В нем поднимался гнев — против самого себя и против нее, стоящей сейчас в свете закоптевшей лампочки здесь, в доме осадника. За то, что поверил, что тосковал, что в тюремные ночи улыбались ему ее губы.

— Где ваш муж?

Ядвига шевельнула губами, от которых отхлынула кровь. В мозгу ее, как молния, промелькнула мысль, что он пришел домой и его поймали. Но ведь он давным-давно не подавал признаков жизни, с тех самых пор как пошел к венгерской границе.

— Собирайте вещи, — сухо сказал милиционер. Ядвига не поняла. Минуя взглядом лицо Петра, она шагнула к Гончару. Он все разъяснил. Петр слышал формулировку, юридическую сухую формулировку. Ядвига издала пронзительный крик. Вытянув вперед руки, она сделала шаг к Петру. Губы у нее дрожали, глаза округлились от ужаса.

— Петрусь!

Впервые с ее губ сорвалось это ласкательное имя. Из глубины души она взывала к Петру. Не к тому Петру, которого знала, с которым говорила, который молчаливо и хмуро стоял сейчас у дверей. Нет, к Петру ее снов, к Петру, о котором говорила соловьиная песня, к Петру, именем которого шумело озеро, к Петру всех ее одиноких, отравленных дней, когда не оставалось ничего радостного на земле, — только один он.

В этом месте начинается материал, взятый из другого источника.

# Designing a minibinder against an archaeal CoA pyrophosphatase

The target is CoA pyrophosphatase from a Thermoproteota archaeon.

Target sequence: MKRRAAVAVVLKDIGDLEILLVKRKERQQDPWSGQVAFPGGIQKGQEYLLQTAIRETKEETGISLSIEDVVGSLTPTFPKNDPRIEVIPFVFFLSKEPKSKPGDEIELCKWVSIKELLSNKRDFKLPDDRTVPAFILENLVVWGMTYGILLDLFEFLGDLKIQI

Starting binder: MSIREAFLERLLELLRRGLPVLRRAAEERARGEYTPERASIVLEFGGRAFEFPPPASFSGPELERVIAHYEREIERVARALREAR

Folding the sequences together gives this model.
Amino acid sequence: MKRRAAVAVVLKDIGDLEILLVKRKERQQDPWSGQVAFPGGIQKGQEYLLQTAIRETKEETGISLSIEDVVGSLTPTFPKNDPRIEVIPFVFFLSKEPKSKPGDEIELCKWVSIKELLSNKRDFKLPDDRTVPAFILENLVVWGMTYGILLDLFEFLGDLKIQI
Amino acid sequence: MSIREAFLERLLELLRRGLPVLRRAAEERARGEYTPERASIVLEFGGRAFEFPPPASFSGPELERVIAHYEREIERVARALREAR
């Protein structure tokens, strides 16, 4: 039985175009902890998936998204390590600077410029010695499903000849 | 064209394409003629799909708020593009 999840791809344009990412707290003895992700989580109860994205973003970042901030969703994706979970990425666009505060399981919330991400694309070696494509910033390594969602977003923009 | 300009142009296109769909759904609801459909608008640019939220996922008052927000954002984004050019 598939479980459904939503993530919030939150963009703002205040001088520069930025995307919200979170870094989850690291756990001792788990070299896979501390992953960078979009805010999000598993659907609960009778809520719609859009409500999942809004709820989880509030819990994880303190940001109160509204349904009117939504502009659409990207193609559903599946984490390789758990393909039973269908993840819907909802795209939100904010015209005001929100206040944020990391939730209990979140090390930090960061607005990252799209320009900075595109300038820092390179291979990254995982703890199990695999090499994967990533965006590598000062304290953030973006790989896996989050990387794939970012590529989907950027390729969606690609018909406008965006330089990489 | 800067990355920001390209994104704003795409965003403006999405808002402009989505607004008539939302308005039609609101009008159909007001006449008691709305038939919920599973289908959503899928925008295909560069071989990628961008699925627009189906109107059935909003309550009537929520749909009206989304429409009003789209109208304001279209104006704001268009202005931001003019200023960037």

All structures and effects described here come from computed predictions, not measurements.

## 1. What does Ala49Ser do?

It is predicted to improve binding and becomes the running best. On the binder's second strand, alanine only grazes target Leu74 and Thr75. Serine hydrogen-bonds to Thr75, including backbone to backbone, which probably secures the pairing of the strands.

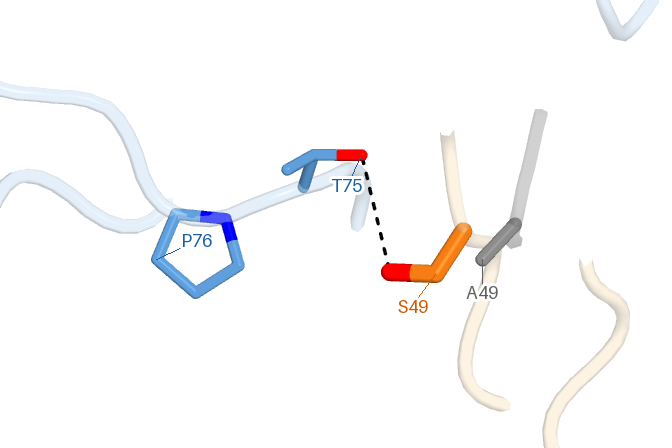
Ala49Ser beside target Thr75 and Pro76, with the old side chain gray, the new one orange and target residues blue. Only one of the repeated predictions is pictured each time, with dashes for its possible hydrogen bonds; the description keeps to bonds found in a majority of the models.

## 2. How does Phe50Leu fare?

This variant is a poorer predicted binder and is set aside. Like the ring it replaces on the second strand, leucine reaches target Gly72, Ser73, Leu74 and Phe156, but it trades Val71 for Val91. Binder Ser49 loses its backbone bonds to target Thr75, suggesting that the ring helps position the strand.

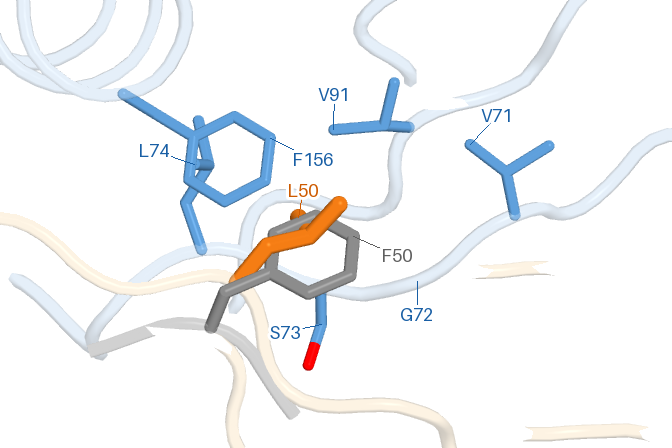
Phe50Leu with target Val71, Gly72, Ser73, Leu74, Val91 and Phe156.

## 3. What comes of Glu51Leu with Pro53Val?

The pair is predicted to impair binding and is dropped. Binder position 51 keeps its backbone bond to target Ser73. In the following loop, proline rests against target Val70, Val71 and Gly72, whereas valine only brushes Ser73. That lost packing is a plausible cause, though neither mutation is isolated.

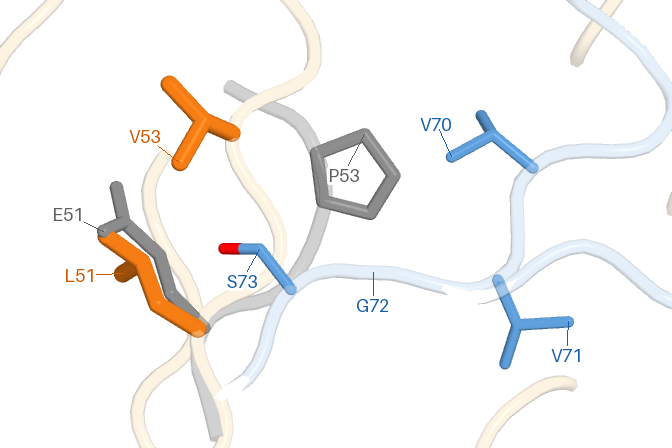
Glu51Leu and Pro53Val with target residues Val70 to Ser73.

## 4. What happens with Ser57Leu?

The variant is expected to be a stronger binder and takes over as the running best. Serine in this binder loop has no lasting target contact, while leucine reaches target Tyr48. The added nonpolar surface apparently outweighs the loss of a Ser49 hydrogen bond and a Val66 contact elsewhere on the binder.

И Петр услышал призыв — он дошел до самых глубин его души. Призыв не этой Ядвиги, которая ушла, изменила, которая стояла перед ним, а той печальной девушки, которая приходила в тюремную камеру с запахом травы, шепотом озерной волны, бьющейся о берег, с зеленью, с ароматом, с грустью полей над рекой.

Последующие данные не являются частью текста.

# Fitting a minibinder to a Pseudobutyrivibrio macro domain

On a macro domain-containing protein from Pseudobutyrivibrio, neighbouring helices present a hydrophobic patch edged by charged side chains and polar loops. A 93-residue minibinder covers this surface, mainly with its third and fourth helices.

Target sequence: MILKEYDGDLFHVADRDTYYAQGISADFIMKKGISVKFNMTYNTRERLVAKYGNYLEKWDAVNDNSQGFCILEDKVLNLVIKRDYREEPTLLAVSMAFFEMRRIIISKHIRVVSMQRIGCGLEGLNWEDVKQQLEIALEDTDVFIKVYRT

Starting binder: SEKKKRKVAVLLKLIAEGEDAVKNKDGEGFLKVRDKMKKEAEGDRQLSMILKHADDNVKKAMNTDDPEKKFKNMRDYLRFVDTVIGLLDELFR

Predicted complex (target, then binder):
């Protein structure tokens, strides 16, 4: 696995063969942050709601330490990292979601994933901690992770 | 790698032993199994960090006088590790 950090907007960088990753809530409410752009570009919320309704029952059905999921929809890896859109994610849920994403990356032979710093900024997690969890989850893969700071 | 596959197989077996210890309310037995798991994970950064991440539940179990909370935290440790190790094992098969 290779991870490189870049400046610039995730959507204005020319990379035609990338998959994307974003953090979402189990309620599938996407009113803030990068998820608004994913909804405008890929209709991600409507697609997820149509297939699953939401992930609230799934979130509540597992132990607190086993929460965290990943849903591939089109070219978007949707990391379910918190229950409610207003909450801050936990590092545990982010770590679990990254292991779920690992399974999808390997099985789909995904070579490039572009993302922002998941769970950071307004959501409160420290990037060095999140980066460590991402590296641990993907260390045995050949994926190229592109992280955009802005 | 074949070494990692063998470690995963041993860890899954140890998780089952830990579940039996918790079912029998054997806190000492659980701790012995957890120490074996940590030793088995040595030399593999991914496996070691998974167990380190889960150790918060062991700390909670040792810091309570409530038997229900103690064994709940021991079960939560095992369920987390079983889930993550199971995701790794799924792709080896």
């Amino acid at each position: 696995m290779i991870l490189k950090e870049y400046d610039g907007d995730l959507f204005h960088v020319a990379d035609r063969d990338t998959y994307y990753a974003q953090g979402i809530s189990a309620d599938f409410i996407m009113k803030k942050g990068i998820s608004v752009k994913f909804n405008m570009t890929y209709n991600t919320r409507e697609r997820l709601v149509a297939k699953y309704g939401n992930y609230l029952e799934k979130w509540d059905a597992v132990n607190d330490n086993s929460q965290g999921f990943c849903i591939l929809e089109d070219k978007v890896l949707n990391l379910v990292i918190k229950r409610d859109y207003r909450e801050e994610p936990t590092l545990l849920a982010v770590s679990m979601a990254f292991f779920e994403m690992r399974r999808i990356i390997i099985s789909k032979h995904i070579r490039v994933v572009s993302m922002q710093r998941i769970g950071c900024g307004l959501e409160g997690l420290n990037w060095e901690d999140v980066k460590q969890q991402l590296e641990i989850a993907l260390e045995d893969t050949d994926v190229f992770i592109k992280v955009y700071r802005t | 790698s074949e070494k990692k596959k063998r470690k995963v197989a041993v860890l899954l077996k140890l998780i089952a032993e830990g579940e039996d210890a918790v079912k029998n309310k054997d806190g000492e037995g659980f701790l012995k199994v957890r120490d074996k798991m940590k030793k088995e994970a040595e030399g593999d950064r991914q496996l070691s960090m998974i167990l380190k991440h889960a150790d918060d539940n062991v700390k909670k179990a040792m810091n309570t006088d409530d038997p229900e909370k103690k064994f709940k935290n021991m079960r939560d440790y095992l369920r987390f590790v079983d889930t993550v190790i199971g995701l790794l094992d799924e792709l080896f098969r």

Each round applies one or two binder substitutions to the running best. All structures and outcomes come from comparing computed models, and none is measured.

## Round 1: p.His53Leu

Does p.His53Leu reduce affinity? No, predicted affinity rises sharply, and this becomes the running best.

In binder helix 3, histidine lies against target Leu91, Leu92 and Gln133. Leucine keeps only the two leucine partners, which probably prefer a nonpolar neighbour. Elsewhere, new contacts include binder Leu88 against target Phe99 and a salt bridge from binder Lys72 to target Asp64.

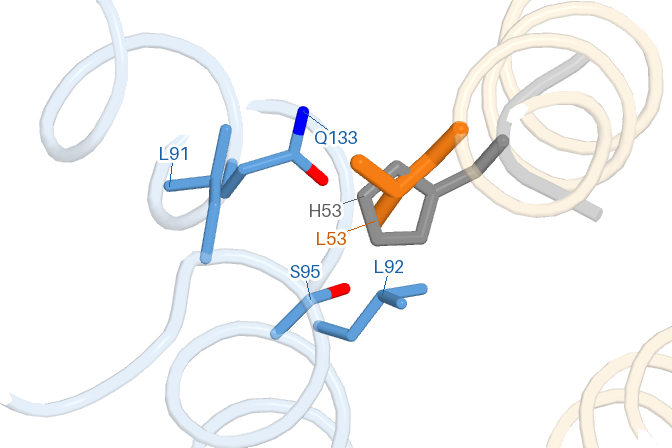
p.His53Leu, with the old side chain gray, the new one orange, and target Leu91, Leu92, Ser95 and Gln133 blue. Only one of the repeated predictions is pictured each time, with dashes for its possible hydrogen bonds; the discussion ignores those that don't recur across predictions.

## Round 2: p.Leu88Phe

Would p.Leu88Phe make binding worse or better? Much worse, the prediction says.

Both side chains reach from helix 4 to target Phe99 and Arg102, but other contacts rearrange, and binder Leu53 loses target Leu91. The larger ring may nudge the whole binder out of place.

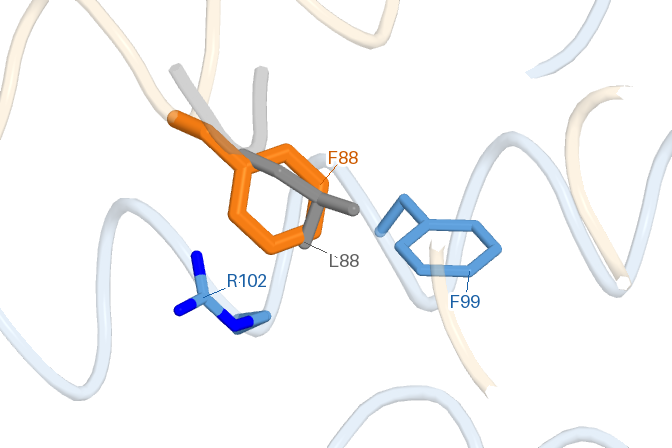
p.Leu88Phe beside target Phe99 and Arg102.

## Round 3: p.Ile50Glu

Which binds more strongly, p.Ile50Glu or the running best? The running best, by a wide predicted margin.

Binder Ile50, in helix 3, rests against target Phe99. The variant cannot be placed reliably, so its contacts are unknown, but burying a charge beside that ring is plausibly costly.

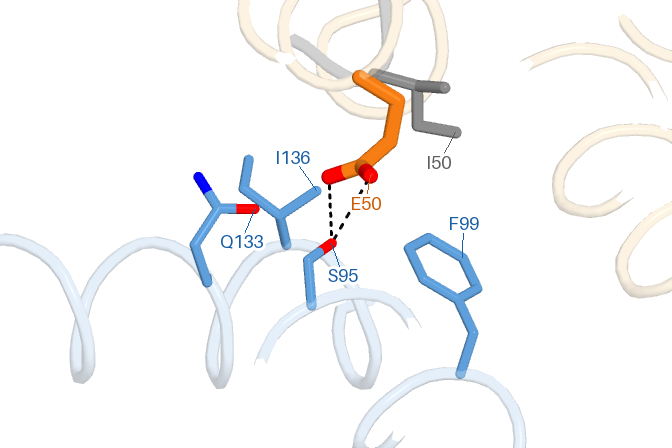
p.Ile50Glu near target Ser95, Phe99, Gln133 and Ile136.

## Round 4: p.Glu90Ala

Его сердце затопила волна жалости, сочувствия. Он увидел ее — одинокую, покинутую, беспомощную. Взгляд его встретился с глазами Гончара. И он испугался самого себя.

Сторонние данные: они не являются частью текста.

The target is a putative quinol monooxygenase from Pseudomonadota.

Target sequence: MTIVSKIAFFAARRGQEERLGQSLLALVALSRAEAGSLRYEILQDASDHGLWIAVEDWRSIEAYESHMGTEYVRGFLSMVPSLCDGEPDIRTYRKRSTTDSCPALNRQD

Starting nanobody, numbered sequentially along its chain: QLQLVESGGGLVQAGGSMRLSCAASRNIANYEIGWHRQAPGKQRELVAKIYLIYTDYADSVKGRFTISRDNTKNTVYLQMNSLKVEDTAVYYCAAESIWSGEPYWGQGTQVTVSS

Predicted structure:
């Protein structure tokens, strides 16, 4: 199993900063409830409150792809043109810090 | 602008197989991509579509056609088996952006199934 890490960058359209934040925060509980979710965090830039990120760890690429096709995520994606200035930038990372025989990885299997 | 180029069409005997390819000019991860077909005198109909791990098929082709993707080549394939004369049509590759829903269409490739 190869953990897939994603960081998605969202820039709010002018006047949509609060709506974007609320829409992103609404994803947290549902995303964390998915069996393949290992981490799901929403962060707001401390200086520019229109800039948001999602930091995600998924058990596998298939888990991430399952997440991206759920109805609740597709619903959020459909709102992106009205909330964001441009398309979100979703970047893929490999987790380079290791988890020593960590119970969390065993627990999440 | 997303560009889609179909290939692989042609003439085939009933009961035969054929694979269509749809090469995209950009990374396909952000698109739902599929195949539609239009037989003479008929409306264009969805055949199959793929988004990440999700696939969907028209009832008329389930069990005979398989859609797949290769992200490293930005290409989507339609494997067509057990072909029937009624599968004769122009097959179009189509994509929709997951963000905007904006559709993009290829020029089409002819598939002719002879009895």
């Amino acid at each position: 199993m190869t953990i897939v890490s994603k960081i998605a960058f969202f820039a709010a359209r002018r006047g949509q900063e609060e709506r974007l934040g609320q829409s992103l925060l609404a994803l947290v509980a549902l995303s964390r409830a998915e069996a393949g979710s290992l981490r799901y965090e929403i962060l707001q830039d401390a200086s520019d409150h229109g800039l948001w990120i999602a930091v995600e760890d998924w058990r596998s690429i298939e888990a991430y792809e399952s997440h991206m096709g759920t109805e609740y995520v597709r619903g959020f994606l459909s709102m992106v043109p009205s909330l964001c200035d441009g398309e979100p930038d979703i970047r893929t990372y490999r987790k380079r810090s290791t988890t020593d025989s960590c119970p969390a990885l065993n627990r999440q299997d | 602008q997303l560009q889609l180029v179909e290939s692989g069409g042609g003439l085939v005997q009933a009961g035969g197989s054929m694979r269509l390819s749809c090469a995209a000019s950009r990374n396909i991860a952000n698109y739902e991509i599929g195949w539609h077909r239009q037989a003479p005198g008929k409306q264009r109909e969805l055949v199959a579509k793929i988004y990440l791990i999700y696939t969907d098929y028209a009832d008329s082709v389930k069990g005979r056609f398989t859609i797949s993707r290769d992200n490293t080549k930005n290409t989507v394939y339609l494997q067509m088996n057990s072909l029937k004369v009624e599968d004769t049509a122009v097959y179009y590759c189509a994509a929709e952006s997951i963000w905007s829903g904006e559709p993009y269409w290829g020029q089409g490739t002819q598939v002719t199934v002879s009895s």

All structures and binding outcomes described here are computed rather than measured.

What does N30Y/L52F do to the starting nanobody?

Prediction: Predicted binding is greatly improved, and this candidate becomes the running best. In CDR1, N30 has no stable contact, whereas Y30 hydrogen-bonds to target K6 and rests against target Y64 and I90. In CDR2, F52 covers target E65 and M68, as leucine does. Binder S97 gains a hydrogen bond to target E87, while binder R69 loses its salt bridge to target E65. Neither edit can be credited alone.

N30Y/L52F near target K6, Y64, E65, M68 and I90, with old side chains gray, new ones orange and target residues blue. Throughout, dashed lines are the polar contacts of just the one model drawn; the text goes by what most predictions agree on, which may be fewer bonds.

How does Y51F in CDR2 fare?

Кто она? Осадничья жена. Она смогла забыть о нем, о Петре, о Сашке, умершем в тюрьме, о тяжких, трудных делах деревни, в которой воспитывалась и росла, смогла перейти во вражеский лагерь. Ведь еще недавно, они прекрасно знали это, — Хожиняк приходил сюда. И Петр был уверен, что она не отказывала ему в помощи. Заходили и другие, и как знать, что тут было? Она сама этого хотела, сама выбрала. А он за взгляд темных глаз, за умоляющий возглас хотел изменить всем, кто боролся, погибал, тем, кто теперь с трудом и напряжением всех сил распутывал здесь на месте раскинутую врагами сеть. Она ведь была из лагеря врагов.

Он нагнулся и помог ей связать узел. Он видел, как женщина прикусила губы, как лицо ее потемнело. Теперь она уже не позовет, не попросит, теперь она в молчании принимает свою судьбу. Даже руки не дрожат уже, она насыпает в мешочек крупу, берет с полки буханку хлеба. Спокойно, обдуманно, словно собирается в местечко по какому-то повседневному делу.

Ей помогли собрать вещи. Она шла с помертвевшим лицом, с помертвевшим лицом села на подводу. Когда лошади тронулись, она даже не оглянулась ни на дом, ни на деревню.

Гончар подошел к Петру:

— Ну, что поделать, брат…

Петр, не оборачиваясь, молча пожал ему руку и, глядя, как подвода удаляется к станции, растворяется в ночном мраке, — вдруг почувствовал в себе сердце мужественное и непреклонное. Он еще раз ощутил суровость переживаемых дней, которые и не могли быть другими.